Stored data
____
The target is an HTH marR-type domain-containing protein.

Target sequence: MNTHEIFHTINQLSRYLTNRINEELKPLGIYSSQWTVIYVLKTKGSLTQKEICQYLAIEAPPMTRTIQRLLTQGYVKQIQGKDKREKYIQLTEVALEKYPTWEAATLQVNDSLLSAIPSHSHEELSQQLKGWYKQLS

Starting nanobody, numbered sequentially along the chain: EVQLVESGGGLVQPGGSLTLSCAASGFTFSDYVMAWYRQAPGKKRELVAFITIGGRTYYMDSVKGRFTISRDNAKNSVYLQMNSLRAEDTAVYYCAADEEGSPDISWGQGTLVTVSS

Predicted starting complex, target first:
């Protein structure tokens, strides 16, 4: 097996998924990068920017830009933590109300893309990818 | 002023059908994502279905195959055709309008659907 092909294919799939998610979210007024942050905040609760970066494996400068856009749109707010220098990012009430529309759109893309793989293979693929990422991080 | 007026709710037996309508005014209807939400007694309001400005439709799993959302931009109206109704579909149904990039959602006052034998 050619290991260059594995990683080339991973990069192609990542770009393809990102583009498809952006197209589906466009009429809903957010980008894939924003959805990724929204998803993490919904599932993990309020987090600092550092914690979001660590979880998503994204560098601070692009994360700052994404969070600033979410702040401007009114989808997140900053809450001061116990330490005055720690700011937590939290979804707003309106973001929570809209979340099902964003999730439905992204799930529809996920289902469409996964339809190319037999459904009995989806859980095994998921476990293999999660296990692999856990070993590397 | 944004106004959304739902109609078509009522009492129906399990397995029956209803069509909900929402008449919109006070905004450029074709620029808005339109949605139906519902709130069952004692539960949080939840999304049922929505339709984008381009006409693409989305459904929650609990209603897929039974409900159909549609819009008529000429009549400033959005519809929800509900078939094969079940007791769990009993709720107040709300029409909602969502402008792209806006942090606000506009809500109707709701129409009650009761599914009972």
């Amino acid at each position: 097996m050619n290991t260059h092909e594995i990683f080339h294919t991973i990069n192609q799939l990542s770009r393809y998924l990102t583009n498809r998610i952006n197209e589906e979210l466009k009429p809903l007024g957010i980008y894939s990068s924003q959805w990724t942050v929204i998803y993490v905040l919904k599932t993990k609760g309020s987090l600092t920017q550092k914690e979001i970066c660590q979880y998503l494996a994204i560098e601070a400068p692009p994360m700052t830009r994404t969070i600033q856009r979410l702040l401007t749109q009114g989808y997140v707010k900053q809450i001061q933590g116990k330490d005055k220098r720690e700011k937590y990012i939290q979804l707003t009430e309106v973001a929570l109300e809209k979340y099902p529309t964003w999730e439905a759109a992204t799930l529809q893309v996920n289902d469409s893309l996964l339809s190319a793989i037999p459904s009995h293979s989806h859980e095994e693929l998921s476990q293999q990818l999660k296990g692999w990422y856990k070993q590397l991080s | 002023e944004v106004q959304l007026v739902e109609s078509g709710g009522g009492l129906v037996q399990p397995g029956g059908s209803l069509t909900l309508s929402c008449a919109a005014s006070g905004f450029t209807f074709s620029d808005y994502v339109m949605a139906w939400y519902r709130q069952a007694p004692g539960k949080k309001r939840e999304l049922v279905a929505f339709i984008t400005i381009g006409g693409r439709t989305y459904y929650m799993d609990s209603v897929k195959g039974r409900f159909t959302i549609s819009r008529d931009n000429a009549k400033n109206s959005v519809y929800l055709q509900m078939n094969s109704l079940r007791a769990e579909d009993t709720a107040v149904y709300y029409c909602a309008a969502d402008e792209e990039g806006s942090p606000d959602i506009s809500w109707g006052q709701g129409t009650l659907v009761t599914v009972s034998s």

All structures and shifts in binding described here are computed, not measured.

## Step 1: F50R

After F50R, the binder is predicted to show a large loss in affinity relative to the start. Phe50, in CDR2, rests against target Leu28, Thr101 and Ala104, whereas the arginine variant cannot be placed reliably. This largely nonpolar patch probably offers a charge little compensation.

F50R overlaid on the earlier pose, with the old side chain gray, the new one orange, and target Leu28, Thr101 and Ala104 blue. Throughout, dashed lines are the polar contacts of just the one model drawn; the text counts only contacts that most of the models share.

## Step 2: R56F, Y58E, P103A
____
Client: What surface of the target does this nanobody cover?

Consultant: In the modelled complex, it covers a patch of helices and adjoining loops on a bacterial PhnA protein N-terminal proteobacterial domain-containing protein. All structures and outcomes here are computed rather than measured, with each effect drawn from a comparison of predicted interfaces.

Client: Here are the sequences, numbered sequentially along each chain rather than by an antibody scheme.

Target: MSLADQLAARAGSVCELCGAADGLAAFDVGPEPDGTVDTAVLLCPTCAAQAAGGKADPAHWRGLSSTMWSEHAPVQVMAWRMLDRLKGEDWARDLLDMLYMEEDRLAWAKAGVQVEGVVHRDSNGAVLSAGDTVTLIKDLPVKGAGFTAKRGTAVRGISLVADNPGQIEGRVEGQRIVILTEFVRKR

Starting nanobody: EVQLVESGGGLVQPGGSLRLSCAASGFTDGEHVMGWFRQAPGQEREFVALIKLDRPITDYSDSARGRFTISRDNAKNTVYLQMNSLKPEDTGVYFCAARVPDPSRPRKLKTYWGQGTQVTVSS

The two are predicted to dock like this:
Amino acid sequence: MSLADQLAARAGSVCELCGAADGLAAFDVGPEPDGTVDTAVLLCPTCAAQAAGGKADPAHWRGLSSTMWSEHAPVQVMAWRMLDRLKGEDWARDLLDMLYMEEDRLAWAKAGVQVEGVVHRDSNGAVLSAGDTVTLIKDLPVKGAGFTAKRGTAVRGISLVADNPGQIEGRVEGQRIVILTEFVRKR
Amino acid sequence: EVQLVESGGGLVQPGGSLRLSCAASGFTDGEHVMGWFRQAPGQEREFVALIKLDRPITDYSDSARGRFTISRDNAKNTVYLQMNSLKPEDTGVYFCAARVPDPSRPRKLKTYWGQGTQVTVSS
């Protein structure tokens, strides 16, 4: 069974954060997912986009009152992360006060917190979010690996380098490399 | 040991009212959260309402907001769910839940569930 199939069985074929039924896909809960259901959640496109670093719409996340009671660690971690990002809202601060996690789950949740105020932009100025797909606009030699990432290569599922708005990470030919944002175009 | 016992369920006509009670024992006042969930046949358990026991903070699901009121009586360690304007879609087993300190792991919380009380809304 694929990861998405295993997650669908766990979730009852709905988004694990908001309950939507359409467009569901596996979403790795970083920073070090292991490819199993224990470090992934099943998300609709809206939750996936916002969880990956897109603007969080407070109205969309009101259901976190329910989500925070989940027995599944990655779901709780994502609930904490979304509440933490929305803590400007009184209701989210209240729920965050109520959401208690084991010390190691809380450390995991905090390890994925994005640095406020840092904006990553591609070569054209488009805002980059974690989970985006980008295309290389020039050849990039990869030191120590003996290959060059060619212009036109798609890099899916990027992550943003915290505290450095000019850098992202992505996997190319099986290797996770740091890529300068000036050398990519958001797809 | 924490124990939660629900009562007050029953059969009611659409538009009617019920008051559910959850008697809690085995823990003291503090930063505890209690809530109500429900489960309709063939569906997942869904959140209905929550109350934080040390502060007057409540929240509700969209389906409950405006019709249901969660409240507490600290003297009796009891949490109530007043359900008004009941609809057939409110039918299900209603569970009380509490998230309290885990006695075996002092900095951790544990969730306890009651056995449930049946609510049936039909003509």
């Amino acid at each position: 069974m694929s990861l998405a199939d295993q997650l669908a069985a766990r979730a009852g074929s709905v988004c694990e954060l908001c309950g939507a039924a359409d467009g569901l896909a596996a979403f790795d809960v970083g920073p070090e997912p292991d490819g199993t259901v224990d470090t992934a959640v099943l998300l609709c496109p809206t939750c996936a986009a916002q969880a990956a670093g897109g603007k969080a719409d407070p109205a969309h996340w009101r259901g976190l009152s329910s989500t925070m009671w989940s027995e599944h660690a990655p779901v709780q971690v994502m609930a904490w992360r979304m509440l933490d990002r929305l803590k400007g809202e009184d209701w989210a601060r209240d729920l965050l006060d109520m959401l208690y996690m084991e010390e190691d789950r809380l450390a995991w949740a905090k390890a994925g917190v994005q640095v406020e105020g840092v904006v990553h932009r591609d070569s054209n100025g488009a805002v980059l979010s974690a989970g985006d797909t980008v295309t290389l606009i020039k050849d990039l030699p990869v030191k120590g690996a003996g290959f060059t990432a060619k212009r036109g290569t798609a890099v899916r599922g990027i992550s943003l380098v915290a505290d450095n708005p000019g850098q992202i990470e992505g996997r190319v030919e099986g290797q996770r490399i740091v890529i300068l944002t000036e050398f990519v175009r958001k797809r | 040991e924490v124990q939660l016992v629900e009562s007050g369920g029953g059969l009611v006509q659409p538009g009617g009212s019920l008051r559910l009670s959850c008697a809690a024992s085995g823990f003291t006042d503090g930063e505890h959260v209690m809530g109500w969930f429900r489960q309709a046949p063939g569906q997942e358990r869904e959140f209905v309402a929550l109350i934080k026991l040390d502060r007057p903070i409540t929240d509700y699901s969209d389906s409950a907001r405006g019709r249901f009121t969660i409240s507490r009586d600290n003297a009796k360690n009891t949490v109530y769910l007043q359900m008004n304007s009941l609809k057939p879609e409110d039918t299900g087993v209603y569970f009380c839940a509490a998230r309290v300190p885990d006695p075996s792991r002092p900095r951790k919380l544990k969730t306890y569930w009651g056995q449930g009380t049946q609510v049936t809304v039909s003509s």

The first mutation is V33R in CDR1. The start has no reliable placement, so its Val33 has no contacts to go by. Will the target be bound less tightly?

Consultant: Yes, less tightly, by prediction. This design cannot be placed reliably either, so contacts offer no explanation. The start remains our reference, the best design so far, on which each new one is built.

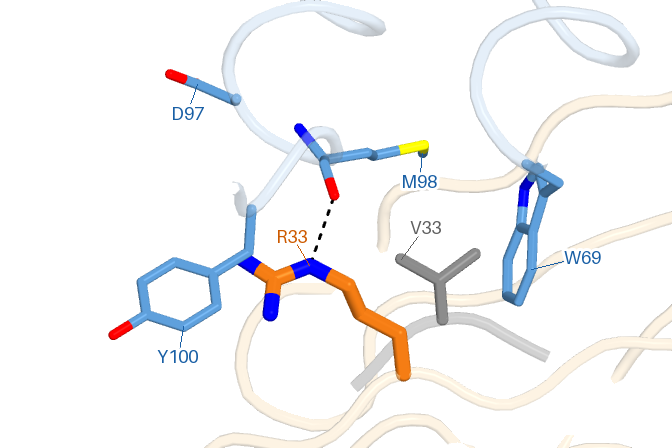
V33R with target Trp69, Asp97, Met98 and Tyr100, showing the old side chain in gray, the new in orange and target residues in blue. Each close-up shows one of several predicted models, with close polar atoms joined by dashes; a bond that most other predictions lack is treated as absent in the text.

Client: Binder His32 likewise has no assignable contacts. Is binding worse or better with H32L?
____
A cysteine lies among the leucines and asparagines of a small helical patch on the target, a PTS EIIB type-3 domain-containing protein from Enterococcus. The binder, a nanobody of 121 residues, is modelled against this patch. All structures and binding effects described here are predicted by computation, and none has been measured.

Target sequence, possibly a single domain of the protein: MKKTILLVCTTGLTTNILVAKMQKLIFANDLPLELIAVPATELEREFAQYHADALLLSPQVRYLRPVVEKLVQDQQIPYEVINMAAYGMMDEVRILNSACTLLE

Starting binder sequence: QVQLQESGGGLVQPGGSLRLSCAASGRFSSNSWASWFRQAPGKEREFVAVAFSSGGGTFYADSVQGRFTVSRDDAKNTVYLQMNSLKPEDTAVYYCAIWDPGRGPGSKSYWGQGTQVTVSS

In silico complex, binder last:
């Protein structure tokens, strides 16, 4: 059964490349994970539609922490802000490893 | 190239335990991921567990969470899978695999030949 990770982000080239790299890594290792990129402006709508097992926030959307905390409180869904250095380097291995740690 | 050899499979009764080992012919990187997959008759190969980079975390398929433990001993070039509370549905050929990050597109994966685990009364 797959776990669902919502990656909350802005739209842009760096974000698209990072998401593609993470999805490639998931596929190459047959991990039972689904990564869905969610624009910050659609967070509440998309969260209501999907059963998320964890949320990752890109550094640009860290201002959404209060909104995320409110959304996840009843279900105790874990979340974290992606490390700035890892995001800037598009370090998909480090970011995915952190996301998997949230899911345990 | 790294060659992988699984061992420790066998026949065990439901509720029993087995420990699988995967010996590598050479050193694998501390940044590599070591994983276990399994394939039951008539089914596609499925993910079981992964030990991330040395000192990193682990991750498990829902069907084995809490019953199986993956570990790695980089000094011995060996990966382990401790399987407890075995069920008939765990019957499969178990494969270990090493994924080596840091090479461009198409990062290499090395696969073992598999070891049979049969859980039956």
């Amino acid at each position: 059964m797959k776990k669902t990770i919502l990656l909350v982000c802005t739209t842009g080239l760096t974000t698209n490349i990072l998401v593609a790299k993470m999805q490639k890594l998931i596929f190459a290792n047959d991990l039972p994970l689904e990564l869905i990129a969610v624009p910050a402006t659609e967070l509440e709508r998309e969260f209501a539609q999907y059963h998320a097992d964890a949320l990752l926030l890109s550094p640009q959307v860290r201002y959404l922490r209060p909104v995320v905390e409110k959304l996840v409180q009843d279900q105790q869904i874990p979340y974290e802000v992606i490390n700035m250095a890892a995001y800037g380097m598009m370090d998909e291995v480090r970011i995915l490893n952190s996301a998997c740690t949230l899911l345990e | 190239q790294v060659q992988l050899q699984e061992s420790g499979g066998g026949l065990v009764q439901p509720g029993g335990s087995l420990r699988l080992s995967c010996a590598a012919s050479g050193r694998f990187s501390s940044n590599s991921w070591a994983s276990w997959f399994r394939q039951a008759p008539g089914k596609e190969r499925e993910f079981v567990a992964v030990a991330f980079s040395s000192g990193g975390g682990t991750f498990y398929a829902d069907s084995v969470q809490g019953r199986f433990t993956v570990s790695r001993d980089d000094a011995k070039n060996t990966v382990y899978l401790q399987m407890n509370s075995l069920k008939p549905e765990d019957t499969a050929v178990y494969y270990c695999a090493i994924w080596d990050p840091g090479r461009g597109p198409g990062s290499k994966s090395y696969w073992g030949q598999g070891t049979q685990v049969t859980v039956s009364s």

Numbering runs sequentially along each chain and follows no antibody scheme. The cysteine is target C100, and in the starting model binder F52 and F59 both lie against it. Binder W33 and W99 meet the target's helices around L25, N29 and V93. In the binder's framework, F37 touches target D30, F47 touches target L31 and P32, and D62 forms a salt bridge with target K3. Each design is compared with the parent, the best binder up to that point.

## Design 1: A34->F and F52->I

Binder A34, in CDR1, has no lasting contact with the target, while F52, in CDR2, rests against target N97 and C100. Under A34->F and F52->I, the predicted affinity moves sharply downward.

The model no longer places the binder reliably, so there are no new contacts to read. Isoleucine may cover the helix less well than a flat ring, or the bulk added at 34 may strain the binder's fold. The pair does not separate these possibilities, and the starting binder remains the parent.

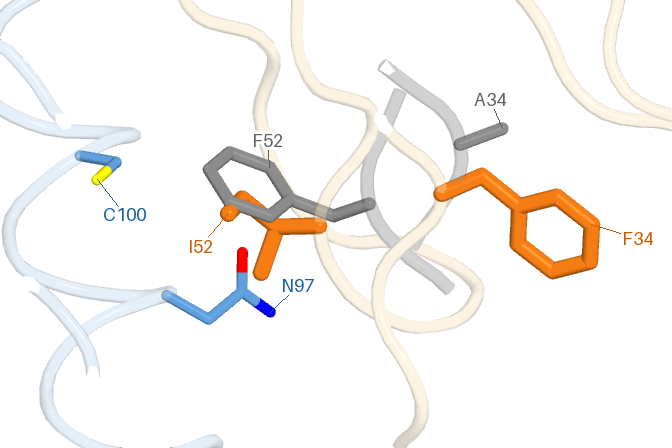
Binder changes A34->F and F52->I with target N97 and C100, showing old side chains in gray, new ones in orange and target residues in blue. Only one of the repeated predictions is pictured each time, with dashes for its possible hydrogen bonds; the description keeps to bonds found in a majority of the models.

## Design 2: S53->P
____
→ **THE TASK**:
Look above for the line holding "The target is" and the line holding "Starting nanobody, numbered", then output exactly those two lines and every line between them, nothing more.

→ **REPLY**:
The target is an HTH marR-type domain-containing protein.

Target sequence: MNTHEIFHTINQLSRYLTNRINEELKPLGIYSSQWTVIYVLKTKGSLTQKEICQYLAIEAPPMTRTIQRLLTQGYVKQIQGKDKREKYIQLTEVALEKYPTWEAATLQVNDSLLSAIPSHSHEELSQQLKGWYKQLS

Starting nanobody, numbered sequentially along the chain: EVQLVESGGGLVQPGGSLTLSCAASGFTFSDYVMAWYRQAPGKKRELVAFITIGGRTYYMDSVKGRFTISRDNAKNSVYLQMNSLRAEDTAVYYCAADEEGSPDISWGQGTLVTVSS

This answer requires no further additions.